#### RECORD EXCERPTS

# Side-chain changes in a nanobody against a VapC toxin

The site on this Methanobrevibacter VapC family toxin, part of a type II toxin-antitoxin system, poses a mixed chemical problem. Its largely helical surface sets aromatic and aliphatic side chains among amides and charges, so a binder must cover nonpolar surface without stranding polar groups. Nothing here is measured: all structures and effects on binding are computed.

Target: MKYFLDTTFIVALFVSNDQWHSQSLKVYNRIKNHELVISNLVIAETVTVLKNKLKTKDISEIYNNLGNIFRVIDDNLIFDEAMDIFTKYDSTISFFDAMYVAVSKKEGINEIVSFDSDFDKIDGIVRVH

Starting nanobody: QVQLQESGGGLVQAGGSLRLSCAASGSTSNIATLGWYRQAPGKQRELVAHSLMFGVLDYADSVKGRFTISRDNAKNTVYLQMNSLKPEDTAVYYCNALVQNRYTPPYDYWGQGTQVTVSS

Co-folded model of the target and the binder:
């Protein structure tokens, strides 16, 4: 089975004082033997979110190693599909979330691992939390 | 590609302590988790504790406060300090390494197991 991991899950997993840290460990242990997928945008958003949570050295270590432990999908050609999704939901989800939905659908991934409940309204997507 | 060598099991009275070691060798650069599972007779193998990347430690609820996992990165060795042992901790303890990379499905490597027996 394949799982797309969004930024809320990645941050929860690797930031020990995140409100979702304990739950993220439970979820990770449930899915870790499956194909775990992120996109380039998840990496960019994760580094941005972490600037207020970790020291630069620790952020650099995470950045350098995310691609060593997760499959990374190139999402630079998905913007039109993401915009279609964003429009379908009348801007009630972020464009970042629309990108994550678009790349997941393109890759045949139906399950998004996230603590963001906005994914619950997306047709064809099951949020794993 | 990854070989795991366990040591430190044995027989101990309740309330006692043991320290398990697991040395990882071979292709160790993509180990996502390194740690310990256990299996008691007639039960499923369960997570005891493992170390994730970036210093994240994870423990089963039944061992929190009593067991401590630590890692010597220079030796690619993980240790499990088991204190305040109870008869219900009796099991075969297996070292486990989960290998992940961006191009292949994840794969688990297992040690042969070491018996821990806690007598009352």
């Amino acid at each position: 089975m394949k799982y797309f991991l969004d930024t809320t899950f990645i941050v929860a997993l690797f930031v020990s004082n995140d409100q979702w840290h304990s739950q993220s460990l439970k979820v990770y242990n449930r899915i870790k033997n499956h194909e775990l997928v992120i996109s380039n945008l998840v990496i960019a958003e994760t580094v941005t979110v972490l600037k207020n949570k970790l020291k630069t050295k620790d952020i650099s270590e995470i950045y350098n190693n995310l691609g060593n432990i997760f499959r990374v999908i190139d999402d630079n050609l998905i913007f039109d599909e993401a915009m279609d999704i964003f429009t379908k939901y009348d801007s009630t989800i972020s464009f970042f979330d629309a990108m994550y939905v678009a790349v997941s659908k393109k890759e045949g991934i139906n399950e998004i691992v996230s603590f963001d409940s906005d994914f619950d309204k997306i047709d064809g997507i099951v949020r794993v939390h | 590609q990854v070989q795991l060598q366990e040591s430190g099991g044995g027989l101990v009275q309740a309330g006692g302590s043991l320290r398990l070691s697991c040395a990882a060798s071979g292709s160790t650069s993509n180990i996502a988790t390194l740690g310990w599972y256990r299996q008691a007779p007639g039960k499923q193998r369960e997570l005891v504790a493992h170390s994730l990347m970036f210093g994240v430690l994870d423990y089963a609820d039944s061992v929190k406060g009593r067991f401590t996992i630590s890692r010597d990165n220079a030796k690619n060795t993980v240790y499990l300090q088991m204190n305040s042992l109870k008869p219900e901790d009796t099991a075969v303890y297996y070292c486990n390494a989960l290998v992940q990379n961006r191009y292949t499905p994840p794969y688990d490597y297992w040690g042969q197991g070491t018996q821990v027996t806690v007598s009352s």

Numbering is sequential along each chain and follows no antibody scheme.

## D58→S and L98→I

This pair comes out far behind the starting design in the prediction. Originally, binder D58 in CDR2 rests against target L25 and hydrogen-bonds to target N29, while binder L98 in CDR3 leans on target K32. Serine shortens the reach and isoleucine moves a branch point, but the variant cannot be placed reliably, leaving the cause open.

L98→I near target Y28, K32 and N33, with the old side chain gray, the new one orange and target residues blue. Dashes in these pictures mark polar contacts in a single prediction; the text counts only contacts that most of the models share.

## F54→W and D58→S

########
#### RECORD EXCERPTS

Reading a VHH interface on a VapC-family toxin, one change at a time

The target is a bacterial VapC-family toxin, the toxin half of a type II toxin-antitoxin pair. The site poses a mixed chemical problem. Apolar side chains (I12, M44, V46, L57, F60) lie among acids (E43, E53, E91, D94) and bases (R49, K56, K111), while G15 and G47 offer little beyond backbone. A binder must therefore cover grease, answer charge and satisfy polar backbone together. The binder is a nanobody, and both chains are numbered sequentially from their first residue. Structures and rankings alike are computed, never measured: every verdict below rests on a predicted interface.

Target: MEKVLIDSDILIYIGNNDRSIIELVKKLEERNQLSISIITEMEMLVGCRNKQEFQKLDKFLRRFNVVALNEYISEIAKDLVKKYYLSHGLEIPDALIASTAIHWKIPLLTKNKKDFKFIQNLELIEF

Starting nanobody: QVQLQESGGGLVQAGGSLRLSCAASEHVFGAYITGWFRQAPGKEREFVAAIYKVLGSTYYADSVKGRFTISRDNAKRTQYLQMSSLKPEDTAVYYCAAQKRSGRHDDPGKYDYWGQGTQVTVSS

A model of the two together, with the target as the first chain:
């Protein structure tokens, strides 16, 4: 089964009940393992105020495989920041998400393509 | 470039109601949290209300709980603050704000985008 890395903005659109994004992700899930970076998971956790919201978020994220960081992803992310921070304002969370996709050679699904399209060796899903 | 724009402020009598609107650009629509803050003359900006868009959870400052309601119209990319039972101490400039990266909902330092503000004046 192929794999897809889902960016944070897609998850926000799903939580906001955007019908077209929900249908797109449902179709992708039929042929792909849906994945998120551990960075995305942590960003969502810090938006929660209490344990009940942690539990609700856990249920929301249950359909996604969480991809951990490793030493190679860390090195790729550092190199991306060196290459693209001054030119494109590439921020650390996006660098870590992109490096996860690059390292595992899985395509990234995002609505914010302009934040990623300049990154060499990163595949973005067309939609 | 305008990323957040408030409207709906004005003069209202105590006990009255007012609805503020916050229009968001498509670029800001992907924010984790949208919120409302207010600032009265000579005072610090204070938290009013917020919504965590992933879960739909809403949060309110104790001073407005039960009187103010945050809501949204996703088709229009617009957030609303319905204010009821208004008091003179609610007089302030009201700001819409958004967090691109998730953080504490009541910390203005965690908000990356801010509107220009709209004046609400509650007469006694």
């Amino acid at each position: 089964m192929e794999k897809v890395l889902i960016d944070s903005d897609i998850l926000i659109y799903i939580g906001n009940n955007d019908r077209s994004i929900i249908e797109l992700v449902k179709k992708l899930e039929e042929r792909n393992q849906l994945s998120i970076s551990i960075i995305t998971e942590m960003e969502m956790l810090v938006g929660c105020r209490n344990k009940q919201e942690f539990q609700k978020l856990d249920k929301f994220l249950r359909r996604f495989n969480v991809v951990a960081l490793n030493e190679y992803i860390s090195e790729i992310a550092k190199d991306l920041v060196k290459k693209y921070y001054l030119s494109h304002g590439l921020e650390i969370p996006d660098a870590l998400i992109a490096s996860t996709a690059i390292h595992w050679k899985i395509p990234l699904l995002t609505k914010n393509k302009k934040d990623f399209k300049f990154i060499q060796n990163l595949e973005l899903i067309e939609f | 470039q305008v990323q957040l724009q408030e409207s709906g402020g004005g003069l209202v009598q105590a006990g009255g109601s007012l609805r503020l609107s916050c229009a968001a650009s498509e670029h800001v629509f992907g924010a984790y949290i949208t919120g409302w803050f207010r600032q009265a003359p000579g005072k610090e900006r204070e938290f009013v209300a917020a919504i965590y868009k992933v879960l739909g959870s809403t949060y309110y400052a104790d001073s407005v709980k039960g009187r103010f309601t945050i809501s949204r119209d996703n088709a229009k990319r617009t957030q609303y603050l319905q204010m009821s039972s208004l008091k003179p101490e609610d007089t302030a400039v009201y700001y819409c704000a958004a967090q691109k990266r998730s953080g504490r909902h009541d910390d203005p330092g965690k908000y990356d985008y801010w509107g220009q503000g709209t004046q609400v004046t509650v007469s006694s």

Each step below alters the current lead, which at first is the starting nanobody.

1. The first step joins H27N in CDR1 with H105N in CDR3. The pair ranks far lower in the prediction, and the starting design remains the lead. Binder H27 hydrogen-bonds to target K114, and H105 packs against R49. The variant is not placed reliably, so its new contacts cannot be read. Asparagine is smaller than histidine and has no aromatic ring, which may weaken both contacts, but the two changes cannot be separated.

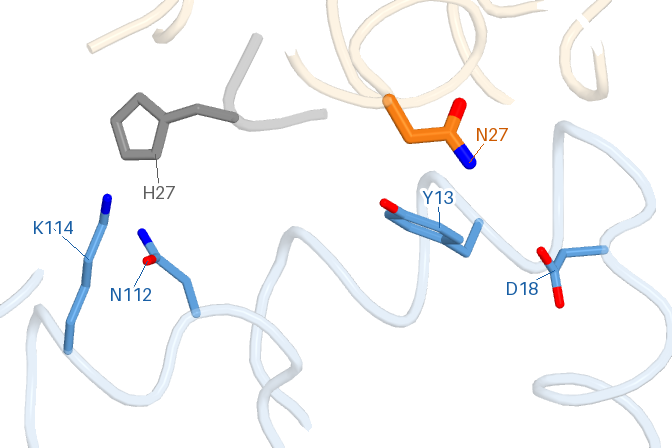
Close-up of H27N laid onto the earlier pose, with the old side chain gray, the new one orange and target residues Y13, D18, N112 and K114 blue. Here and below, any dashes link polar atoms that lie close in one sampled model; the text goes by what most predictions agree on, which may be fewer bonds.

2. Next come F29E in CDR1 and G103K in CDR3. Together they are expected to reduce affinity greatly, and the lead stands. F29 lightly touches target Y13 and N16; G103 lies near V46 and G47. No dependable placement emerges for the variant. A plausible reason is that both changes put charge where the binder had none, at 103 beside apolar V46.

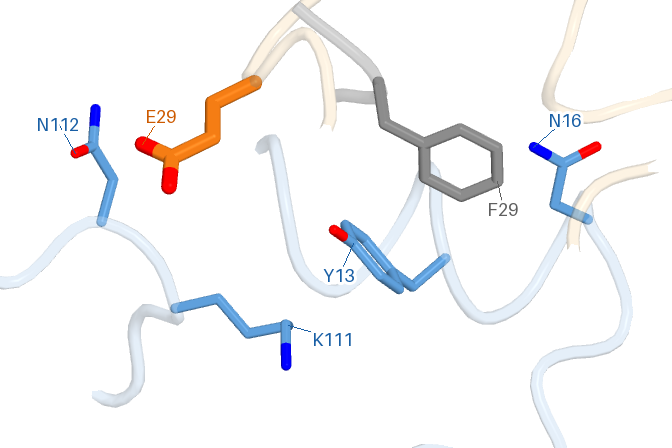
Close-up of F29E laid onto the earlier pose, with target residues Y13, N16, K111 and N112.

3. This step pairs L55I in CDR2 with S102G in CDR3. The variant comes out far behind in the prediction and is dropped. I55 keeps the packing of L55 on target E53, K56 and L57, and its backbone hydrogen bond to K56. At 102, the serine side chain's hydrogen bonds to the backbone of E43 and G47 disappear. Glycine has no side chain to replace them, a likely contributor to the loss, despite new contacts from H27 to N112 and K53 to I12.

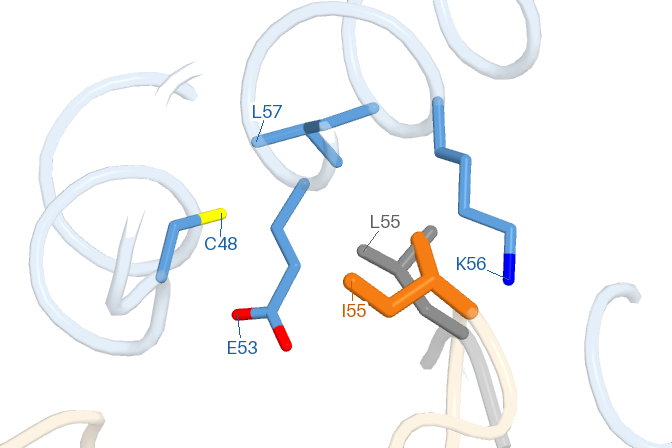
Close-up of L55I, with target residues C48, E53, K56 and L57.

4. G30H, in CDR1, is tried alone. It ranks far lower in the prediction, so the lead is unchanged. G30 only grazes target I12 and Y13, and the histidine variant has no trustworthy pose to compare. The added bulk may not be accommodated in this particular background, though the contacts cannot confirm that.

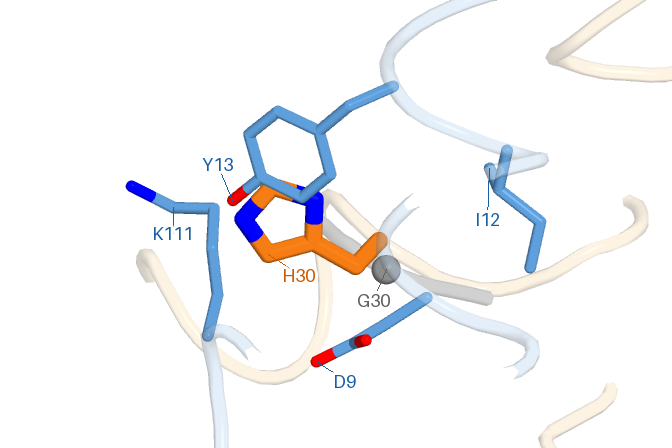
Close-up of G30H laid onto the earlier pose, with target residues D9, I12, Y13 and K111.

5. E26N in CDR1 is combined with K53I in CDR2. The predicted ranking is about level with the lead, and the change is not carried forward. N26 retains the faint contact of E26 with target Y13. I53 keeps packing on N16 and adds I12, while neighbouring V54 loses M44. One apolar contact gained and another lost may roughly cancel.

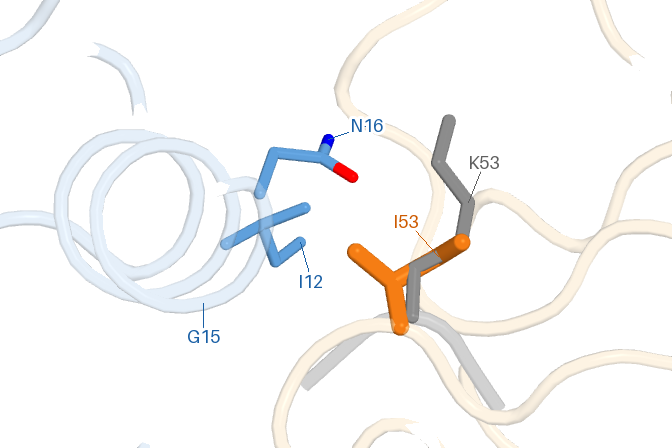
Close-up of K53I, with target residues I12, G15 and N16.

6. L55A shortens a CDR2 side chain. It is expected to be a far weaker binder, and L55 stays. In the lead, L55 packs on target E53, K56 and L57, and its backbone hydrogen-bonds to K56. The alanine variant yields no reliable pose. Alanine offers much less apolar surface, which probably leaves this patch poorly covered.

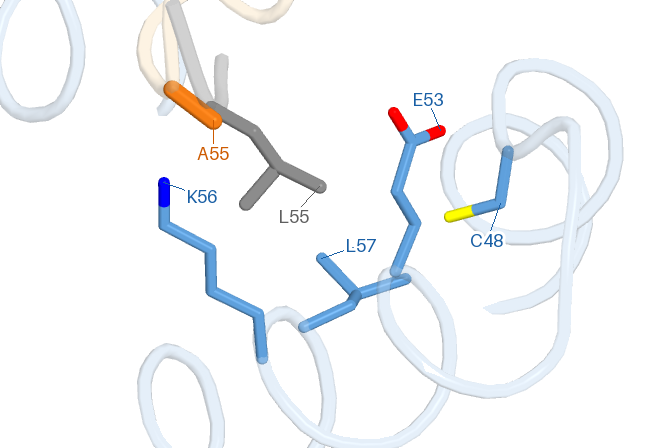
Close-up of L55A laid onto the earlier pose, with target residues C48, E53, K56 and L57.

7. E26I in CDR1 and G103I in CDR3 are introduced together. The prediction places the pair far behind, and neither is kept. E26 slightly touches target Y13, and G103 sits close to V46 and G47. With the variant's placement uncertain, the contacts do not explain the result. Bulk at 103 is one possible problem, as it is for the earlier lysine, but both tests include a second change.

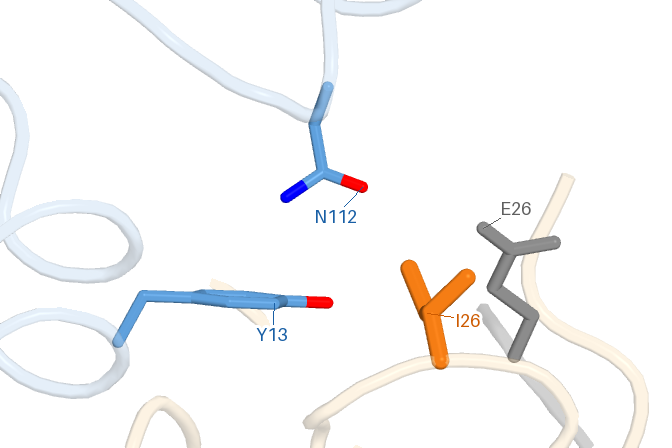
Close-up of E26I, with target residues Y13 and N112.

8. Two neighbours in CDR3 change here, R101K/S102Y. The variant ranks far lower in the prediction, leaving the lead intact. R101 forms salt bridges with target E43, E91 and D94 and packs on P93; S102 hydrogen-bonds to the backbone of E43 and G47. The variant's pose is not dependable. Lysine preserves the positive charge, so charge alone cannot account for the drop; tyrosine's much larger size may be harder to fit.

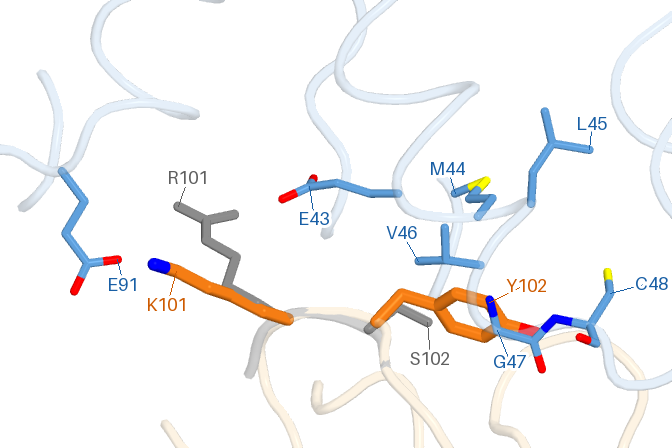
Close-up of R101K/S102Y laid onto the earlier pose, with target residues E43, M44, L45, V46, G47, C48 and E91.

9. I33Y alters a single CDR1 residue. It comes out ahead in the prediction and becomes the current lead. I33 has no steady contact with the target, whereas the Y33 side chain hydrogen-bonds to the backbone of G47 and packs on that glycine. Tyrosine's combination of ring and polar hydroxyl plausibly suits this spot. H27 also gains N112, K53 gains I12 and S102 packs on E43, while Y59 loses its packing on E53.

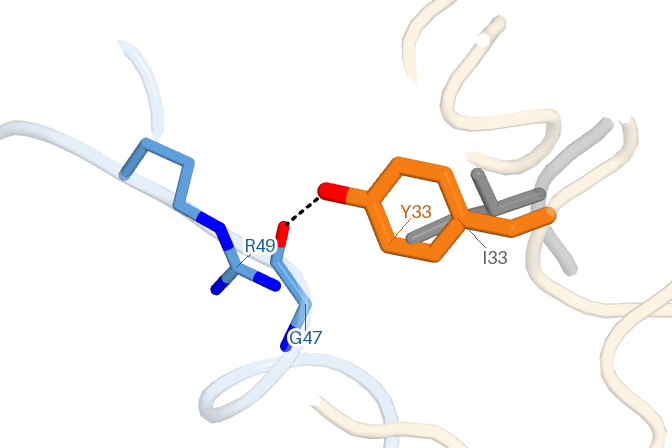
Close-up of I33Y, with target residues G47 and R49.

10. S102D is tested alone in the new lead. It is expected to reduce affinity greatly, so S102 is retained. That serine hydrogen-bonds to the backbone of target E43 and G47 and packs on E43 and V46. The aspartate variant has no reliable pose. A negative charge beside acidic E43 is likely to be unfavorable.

########
#### RECORD EXCERPTS

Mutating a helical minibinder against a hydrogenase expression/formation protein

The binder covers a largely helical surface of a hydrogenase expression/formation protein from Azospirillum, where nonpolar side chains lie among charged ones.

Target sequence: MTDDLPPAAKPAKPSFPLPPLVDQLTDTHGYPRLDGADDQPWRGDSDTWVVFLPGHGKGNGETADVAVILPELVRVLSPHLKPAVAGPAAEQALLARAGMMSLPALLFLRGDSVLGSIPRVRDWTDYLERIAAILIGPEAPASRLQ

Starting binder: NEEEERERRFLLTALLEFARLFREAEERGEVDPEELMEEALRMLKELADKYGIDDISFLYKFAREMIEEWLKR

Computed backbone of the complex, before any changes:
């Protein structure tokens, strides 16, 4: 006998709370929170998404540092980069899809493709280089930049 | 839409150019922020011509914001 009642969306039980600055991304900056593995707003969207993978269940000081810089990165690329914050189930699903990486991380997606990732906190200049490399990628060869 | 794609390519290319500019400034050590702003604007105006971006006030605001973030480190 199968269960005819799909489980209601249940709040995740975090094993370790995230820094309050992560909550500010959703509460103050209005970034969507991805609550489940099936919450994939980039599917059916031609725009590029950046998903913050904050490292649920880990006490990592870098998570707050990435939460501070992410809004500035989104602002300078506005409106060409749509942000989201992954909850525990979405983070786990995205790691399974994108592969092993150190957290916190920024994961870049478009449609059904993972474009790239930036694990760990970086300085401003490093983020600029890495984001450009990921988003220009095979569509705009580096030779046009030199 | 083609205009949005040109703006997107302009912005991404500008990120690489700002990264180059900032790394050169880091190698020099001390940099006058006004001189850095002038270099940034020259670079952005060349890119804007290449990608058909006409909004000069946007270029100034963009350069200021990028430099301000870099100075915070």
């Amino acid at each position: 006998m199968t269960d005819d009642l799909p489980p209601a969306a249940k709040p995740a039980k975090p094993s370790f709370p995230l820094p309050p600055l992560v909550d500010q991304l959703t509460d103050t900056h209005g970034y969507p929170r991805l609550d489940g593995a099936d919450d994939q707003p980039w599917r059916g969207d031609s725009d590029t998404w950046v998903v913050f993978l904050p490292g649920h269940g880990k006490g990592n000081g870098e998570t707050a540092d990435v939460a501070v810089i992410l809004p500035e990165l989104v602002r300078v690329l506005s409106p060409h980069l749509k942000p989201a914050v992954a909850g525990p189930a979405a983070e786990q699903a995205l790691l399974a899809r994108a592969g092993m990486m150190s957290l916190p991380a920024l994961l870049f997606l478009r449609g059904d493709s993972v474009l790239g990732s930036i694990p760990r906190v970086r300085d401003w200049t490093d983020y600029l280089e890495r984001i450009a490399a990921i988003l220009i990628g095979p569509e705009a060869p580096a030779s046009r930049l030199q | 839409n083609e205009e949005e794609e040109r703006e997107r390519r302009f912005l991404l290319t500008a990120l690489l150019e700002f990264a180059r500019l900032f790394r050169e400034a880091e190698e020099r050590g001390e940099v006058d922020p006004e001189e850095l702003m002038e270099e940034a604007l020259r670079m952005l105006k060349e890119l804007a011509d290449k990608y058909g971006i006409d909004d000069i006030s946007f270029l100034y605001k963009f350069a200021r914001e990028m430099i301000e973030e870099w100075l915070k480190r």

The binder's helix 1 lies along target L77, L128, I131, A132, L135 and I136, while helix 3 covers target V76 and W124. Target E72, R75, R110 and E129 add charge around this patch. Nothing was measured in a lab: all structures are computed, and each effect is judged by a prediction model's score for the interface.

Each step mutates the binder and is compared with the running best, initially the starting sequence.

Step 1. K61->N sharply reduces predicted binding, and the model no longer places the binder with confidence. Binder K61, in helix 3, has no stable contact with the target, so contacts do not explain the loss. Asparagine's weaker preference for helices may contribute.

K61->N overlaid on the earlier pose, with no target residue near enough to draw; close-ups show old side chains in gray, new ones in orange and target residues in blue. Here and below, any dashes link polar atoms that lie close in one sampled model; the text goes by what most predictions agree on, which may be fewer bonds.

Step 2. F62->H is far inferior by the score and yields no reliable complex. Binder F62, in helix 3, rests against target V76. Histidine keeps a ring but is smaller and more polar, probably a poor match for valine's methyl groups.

########

Line for line, output the entries above from the line with "5. E26N in CDR1" to the line with "Close-up of K53I, with", both included, and nothing more. Skip pictures.

### SOLUTION FOR THIS PROBLEM
5. E26N in CDR1 is combined with K53I in CDR2. The predicted ranking is about level with the lead, and the change is not carried forward. N26 retains the faint contact of E26 with target Y13. I53 keeps packing on N16 and adds I12, while neighbouring V54 loses M44. One apolar contact gained and another lost may roughly cancel.

Close-up of K53I, with target residues I12, G15 and N16.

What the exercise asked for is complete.